▶ [Exercise inputs]:
_ _ _ _ _
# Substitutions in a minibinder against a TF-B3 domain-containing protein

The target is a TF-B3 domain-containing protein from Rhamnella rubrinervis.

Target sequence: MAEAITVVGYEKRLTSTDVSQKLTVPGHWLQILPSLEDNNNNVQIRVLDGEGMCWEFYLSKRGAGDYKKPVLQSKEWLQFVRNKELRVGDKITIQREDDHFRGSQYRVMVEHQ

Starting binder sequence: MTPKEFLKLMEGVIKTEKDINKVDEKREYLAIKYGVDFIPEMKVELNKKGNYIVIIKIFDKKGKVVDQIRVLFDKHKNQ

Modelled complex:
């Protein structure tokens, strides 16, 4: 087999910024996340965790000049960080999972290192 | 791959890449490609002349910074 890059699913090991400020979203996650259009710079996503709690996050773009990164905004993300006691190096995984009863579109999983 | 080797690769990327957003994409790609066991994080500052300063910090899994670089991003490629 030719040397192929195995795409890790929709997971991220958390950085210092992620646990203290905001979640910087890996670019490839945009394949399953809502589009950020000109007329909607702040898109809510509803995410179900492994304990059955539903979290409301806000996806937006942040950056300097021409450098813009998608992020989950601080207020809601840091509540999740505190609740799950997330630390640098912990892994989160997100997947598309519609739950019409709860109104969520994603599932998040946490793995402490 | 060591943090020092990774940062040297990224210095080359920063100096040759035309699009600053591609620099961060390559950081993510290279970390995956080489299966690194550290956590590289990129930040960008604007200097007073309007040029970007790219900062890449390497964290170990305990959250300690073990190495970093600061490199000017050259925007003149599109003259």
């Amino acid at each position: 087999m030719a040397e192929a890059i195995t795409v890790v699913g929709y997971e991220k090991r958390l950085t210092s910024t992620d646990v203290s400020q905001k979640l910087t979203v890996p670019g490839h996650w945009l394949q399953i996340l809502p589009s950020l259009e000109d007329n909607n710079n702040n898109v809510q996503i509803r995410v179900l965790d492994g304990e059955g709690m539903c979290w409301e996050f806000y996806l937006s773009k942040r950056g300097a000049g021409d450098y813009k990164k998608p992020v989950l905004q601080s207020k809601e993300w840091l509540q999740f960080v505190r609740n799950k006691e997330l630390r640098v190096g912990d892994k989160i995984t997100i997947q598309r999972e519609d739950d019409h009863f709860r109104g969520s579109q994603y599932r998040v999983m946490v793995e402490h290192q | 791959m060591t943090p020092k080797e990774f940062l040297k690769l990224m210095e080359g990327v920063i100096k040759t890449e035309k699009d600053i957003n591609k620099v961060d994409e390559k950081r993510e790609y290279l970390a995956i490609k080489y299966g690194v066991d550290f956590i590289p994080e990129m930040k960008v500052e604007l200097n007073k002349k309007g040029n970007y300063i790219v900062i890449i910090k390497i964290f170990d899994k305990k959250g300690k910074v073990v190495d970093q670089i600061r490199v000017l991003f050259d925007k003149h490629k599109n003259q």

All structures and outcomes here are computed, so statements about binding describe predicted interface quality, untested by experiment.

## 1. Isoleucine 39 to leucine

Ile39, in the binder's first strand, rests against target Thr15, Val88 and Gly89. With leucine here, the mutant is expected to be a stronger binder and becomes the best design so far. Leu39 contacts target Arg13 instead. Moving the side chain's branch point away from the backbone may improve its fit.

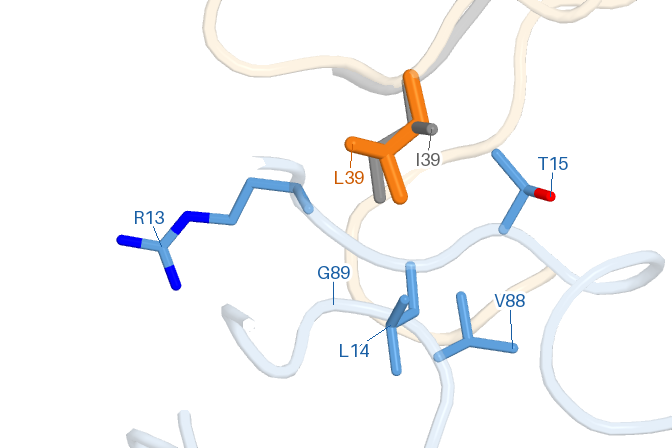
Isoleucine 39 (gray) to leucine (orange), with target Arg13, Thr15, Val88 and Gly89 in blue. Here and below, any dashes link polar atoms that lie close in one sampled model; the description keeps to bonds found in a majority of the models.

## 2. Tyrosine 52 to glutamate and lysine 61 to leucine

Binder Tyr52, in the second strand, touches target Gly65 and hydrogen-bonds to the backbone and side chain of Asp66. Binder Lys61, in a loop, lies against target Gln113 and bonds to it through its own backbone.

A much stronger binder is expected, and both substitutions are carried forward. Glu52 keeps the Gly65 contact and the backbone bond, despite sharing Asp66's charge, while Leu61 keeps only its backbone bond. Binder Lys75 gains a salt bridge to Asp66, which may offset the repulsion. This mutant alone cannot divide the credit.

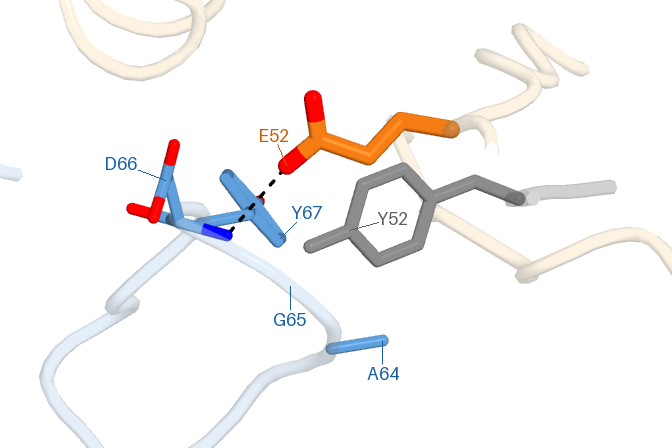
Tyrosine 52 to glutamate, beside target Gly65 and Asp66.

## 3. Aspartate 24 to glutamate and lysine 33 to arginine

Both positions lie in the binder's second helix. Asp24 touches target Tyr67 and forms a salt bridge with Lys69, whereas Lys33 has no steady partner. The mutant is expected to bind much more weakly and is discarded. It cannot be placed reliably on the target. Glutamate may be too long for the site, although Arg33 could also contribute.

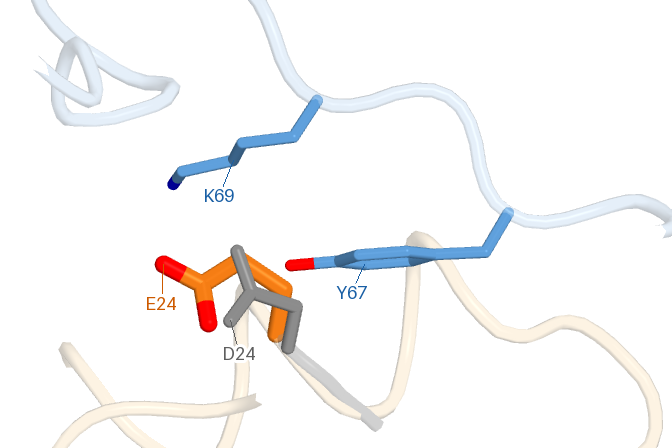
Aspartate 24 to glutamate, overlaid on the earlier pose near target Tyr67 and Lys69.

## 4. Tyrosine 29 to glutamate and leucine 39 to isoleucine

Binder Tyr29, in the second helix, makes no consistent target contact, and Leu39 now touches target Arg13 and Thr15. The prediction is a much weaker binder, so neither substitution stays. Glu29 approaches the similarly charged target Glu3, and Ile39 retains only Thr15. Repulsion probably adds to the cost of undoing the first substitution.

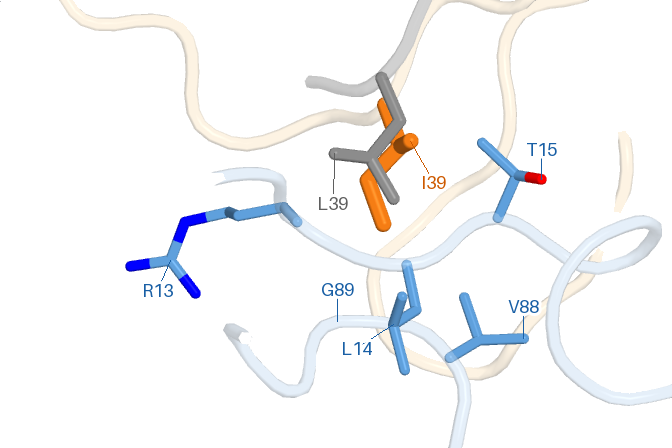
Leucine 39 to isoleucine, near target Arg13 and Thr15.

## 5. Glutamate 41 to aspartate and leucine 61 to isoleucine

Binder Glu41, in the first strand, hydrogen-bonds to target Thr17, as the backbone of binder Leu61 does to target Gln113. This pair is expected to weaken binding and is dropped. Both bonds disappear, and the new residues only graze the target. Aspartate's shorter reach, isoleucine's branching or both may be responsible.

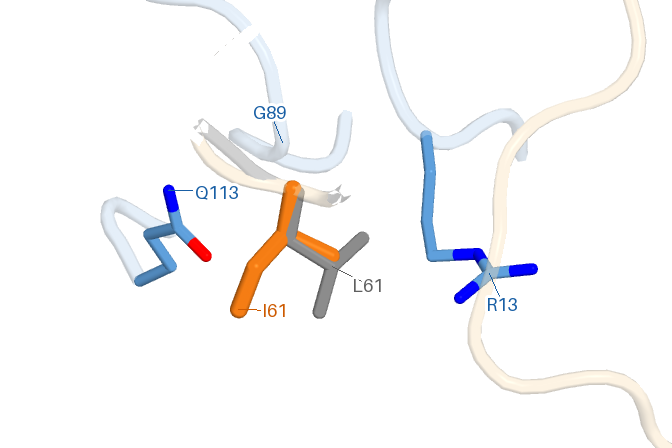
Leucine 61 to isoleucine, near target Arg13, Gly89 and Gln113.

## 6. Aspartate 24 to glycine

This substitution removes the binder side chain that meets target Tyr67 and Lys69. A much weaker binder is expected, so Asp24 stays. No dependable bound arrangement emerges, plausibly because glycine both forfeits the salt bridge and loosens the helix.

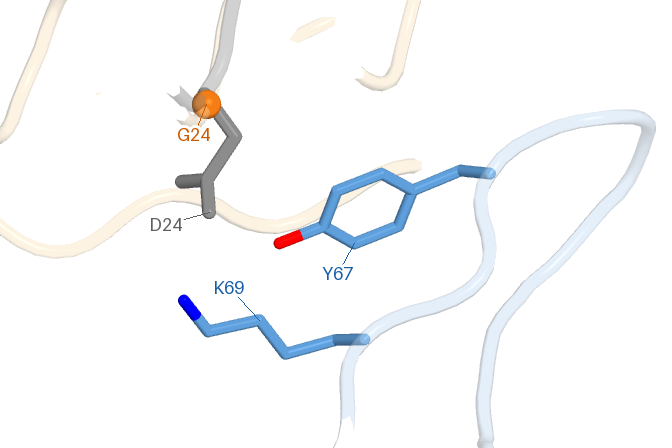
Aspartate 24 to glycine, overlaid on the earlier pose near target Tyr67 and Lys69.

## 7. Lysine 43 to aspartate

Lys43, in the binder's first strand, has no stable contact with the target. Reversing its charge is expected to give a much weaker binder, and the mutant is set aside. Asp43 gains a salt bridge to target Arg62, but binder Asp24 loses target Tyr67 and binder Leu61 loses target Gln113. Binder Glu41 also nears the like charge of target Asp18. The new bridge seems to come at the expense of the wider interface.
_ _ _ _ _
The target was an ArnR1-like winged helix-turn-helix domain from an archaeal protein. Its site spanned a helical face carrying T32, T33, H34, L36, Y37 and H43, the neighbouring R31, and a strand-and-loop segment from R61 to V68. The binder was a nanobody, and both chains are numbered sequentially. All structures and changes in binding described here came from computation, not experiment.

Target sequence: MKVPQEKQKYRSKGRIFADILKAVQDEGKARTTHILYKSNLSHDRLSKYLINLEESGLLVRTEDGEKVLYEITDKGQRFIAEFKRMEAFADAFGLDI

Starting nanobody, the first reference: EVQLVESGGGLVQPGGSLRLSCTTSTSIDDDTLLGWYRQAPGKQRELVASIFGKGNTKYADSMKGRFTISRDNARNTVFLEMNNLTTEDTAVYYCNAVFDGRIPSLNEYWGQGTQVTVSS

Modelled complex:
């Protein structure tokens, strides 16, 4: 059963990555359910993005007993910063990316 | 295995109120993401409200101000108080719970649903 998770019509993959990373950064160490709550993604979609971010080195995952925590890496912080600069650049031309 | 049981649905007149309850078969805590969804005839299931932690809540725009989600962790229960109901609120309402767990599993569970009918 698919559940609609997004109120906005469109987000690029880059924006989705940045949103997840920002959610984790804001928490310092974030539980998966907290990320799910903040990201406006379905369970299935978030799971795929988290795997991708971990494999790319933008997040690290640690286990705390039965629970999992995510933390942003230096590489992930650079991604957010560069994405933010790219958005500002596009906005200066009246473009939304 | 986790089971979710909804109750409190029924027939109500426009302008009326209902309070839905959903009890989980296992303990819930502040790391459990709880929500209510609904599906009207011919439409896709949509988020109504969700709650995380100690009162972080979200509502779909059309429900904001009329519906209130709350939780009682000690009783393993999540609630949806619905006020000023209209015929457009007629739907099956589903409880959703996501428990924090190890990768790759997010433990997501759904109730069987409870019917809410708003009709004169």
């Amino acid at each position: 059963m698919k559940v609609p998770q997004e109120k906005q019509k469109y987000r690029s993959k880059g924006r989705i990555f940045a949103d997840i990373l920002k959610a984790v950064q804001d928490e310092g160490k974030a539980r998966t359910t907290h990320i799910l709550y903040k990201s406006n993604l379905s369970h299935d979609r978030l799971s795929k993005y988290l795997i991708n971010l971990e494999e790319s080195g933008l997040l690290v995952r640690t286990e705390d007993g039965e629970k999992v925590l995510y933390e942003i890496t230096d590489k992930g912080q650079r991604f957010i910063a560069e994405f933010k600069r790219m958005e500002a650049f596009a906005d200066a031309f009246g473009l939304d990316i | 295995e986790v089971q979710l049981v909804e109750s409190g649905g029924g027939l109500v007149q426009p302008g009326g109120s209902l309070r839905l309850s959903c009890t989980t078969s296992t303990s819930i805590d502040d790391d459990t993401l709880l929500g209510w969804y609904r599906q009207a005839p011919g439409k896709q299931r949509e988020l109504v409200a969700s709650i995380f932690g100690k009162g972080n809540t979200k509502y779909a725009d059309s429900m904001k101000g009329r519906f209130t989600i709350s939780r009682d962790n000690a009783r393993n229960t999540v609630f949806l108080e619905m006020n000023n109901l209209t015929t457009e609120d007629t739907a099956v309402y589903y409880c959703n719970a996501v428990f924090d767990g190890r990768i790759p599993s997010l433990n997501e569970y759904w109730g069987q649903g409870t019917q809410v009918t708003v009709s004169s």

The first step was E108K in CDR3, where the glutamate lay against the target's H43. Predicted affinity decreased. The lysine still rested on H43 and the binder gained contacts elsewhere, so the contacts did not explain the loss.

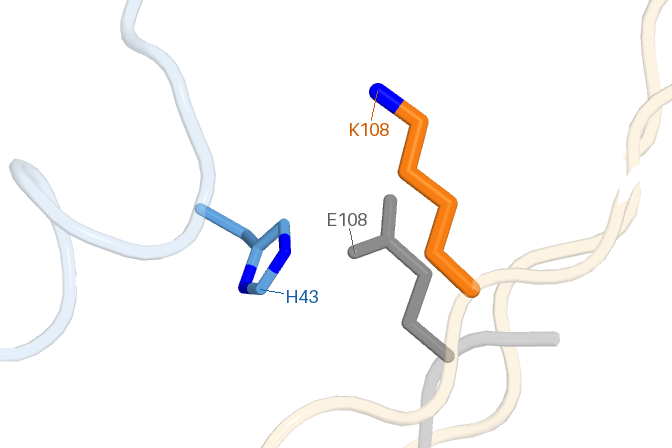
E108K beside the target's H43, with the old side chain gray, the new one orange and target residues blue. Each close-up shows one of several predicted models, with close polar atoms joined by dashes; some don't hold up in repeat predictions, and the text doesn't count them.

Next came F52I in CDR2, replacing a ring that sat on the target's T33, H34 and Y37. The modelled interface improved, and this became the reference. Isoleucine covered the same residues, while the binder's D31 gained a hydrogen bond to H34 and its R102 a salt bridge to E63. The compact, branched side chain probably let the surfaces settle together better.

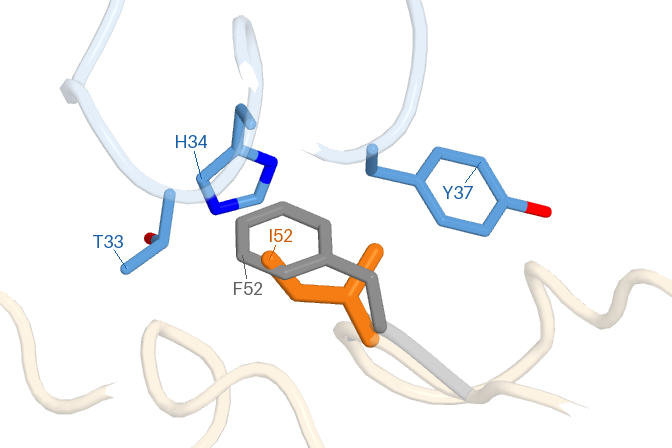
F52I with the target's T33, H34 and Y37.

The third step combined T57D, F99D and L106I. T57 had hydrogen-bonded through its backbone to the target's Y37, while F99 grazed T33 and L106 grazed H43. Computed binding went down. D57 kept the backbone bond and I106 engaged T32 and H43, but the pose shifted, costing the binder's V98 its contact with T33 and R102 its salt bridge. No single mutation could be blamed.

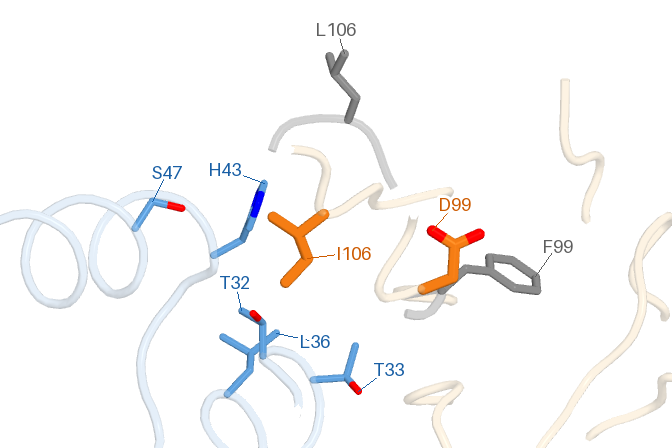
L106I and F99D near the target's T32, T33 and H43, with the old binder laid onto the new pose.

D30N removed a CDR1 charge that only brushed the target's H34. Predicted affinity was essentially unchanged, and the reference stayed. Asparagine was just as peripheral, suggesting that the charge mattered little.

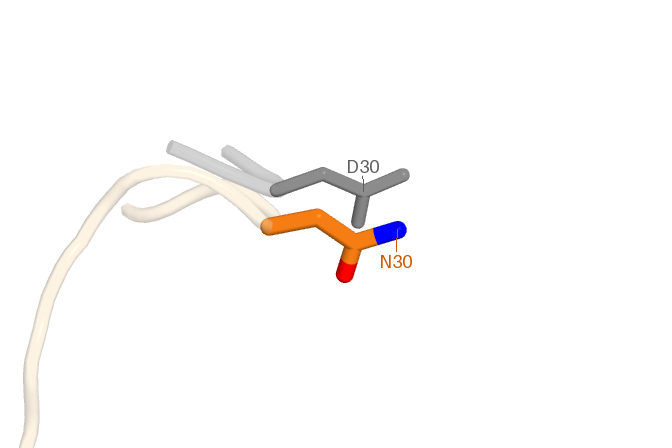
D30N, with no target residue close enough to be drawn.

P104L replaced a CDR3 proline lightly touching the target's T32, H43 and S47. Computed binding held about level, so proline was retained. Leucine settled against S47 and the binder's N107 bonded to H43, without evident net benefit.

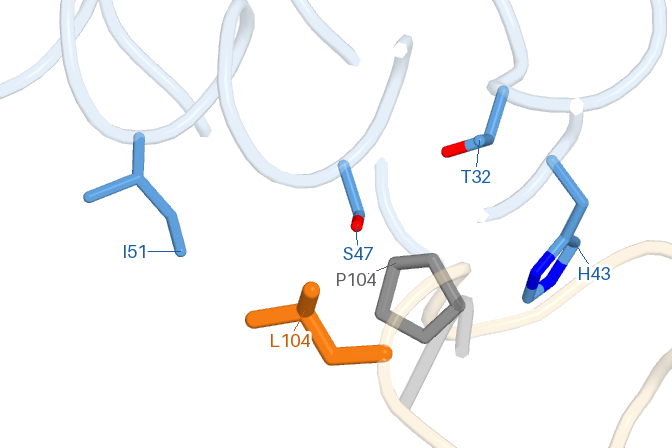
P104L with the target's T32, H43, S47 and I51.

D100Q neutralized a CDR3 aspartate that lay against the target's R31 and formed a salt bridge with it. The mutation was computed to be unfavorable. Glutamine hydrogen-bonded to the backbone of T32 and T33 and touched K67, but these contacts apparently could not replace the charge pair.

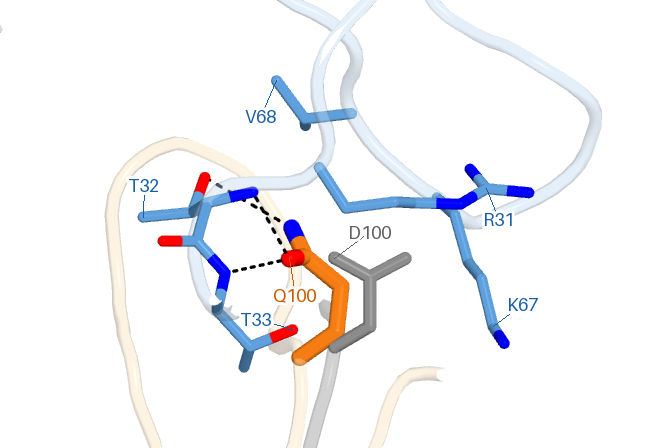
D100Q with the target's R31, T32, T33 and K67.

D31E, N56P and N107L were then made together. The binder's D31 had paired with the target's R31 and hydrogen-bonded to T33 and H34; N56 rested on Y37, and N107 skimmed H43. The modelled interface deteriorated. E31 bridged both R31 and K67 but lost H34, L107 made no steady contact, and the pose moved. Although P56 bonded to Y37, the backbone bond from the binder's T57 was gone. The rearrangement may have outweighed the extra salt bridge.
_ _ _ _ _
Search the material above for the word "sequence", and return each line that holds it.

Target sequence: MAEAITVVGYEKRLTSTDVSQKLTVPGHWLQILPSLEDNNNNVQIRVLDGEGMCWEFYLSKRGAGDYKKPVLQSKEWLQFVRNKELRVGDKITIQREDDHFRGSQYRVMVEHQ
Starting binder sequence: MTPKEFLKLMEGVIKTEKDINKVDEKREYLAIKYGVDFIPEMKVELNKKGNYIVIIKIFDKKGKVVDQIRVLFDKHKNQ
Target sequence: MKVPQEKQKYRSKGRIFADILKAVQDEGKARTTHILYKSNLSHDRLSKYLINLEESGLLVRTEDGEKVLYEITDKGQRFIAEFKRMEAFADAFGLDI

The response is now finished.